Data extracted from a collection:
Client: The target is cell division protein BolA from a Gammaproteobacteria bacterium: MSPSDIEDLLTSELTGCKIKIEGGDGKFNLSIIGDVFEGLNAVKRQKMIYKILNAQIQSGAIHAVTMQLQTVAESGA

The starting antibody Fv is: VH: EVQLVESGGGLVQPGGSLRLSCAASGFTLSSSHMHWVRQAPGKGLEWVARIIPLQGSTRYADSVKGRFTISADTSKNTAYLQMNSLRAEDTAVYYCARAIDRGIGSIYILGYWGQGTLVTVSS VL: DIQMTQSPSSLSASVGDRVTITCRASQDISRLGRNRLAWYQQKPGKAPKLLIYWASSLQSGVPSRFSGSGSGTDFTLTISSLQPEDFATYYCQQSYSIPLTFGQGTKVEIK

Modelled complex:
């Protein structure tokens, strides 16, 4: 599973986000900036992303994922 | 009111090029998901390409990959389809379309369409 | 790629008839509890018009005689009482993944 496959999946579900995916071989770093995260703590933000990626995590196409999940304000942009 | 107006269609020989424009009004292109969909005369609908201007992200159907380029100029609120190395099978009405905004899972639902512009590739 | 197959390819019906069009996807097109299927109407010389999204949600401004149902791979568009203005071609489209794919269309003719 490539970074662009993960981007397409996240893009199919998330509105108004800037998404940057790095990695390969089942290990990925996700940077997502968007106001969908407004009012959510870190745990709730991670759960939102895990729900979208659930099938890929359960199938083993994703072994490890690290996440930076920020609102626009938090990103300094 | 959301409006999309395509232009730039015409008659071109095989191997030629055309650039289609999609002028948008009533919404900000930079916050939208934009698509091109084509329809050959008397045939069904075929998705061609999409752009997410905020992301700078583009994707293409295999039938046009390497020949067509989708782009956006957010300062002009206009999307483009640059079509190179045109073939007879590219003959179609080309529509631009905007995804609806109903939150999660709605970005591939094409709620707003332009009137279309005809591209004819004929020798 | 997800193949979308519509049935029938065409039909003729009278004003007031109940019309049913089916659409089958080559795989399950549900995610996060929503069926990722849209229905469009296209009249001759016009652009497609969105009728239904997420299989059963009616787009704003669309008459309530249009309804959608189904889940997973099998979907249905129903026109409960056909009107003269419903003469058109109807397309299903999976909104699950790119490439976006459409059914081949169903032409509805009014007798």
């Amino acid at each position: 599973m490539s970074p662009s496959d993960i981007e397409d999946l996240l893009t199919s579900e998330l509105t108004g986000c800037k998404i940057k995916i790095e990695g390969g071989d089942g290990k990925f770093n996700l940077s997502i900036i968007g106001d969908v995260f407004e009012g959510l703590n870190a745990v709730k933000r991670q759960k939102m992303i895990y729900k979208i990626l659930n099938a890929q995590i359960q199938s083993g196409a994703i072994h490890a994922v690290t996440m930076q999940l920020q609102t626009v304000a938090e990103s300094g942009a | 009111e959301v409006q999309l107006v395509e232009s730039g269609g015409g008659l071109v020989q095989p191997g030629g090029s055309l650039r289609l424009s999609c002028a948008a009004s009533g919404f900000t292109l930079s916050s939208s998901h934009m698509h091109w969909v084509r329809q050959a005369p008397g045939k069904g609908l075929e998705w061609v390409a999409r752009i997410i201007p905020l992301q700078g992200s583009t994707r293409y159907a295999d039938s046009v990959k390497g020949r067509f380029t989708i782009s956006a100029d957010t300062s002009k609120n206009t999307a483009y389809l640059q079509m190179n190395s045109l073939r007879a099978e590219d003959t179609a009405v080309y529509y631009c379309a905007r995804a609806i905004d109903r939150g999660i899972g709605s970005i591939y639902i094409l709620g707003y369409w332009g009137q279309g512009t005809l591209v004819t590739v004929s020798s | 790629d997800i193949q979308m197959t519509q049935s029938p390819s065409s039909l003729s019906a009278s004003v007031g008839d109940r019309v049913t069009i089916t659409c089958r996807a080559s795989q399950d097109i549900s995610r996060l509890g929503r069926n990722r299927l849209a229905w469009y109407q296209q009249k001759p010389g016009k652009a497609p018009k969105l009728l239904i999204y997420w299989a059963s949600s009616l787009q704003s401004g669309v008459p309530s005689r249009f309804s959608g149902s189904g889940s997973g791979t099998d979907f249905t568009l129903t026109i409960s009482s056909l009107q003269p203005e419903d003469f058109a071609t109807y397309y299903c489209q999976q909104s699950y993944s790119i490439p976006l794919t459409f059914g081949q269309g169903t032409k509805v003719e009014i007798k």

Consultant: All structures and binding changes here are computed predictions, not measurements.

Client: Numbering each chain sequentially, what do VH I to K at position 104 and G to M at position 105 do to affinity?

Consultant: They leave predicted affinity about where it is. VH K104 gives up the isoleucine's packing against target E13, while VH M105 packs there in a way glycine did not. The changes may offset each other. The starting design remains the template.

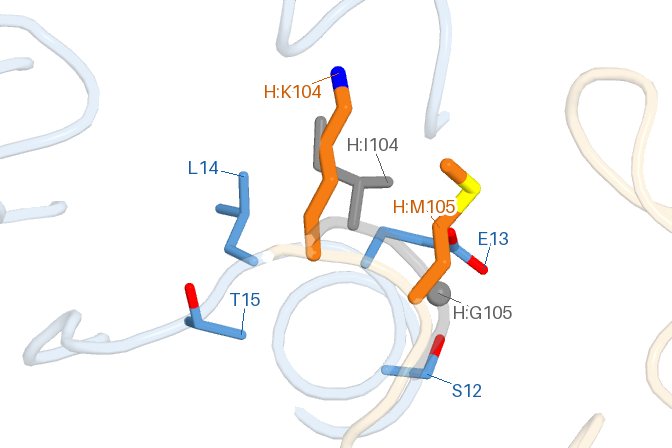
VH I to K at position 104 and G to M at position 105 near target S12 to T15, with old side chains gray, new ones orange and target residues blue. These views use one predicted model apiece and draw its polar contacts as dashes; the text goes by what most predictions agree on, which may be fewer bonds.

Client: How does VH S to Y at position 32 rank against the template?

==

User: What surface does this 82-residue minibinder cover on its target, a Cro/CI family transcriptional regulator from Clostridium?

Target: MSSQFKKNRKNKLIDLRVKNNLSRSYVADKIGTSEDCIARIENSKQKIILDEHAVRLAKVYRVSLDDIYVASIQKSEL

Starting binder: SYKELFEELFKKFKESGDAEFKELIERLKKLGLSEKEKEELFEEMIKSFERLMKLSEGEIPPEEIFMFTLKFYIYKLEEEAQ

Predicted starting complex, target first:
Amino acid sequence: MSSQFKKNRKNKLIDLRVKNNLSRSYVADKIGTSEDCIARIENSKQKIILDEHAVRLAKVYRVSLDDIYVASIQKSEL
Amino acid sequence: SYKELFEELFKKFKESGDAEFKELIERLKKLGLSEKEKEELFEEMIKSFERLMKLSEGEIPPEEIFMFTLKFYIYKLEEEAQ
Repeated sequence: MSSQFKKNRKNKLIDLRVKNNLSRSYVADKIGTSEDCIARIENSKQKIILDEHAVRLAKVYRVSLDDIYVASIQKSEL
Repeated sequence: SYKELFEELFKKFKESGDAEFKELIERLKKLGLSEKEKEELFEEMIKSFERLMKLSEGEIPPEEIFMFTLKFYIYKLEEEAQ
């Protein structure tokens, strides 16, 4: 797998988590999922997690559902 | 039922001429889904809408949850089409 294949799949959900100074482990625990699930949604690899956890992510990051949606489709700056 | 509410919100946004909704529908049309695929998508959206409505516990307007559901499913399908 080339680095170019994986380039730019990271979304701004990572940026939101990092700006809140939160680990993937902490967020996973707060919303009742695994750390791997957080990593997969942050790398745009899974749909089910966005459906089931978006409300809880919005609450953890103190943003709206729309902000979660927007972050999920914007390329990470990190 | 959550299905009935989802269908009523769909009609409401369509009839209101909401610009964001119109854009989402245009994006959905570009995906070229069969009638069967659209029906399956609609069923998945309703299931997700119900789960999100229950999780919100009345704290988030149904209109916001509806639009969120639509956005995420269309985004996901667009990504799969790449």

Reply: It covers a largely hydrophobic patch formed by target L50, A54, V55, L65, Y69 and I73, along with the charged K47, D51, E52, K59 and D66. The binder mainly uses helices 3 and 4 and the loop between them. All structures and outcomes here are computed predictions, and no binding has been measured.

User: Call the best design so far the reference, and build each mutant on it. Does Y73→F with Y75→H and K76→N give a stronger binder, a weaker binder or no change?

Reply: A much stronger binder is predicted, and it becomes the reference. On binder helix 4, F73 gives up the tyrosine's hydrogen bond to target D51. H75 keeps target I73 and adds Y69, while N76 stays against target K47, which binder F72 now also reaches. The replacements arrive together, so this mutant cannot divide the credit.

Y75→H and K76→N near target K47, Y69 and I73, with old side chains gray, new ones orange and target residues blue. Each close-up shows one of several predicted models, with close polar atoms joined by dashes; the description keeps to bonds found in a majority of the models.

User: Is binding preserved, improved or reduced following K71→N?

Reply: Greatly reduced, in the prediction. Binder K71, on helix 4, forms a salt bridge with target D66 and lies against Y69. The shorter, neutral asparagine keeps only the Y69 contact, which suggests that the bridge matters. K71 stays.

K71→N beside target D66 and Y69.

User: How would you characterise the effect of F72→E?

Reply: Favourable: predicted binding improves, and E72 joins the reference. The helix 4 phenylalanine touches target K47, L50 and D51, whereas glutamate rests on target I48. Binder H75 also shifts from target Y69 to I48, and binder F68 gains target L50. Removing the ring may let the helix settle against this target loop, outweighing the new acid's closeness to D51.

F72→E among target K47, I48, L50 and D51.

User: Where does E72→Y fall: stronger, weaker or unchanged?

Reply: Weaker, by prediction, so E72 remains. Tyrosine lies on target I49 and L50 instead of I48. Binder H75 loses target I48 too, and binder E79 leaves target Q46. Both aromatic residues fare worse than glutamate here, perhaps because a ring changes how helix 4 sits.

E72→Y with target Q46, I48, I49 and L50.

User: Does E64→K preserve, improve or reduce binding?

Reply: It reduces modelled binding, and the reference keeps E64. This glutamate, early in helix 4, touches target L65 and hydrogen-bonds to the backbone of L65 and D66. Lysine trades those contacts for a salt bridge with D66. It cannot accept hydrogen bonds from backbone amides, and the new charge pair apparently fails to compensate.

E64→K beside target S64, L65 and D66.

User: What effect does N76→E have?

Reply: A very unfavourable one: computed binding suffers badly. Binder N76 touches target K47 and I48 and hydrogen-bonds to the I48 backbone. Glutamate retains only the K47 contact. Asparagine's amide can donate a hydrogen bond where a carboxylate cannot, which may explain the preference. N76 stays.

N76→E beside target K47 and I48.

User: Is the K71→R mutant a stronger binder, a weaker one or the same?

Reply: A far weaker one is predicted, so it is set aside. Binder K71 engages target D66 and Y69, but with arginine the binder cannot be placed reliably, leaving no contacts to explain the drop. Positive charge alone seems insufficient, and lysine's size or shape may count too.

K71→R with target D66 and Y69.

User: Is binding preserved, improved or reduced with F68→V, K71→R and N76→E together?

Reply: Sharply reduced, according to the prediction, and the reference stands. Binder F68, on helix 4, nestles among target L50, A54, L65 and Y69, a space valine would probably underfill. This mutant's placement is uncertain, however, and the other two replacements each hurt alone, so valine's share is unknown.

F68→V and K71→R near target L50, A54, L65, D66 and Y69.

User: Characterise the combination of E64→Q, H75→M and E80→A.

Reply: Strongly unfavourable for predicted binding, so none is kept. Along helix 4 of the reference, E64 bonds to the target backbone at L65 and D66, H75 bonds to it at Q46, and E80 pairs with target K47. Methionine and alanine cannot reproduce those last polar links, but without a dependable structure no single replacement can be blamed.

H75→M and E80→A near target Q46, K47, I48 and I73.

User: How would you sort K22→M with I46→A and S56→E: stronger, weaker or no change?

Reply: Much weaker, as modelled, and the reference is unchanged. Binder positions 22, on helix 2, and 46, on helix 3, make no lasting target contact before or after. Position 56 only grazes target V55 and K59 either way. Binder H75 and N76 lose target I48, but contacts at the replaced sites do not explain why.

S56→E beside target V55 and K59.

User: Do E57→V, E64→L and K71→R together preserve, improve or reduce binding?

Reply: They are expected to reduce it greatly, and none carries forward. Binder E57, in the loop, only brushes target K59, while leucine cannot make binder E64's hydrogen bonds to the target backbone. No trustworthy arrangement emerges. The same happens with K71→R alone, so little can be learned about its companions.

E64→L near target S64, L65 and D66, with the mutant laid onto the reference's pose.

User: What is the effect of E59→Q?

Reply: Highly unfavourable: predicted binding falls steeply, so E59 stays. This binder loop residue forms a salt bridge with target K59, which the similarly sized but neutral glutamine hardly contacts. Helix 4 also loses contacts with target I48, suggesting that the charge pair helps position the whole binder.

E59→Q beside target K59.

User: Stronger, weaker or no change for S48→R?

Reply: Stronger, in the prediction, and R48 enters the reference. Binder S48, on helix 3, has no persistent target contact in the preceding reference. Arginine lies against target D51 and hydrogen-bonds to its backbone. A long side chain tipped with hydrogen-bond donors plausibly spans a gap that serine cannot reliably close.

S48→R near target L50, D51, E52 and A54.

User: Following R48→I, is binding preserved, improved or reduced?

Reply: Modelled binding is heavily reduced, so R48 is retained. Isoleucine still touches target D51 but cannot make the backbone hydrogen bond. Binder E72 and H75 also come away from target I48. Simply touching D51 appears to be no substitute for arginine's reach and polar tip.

Instructions to follow: From the data above, output only the lines between the line containing "Consultant: All structures" and the line containing "Consultant: They leave", inclusive, exactly as written.

Solution:
Consultant: All structures and binding changes here are computed predictions, not measurements.

Client: Numbering each chain sequentially, what do VH I to K at position 104 and G to M at position 105 do to affinity?

Consultant: They leave predicted affinity about where it is. VH K104 gives up the isoleucine's packing against target E13, while VH M105 packs there in a way glycine did not. The changes may offset each other. The starting design remains the template.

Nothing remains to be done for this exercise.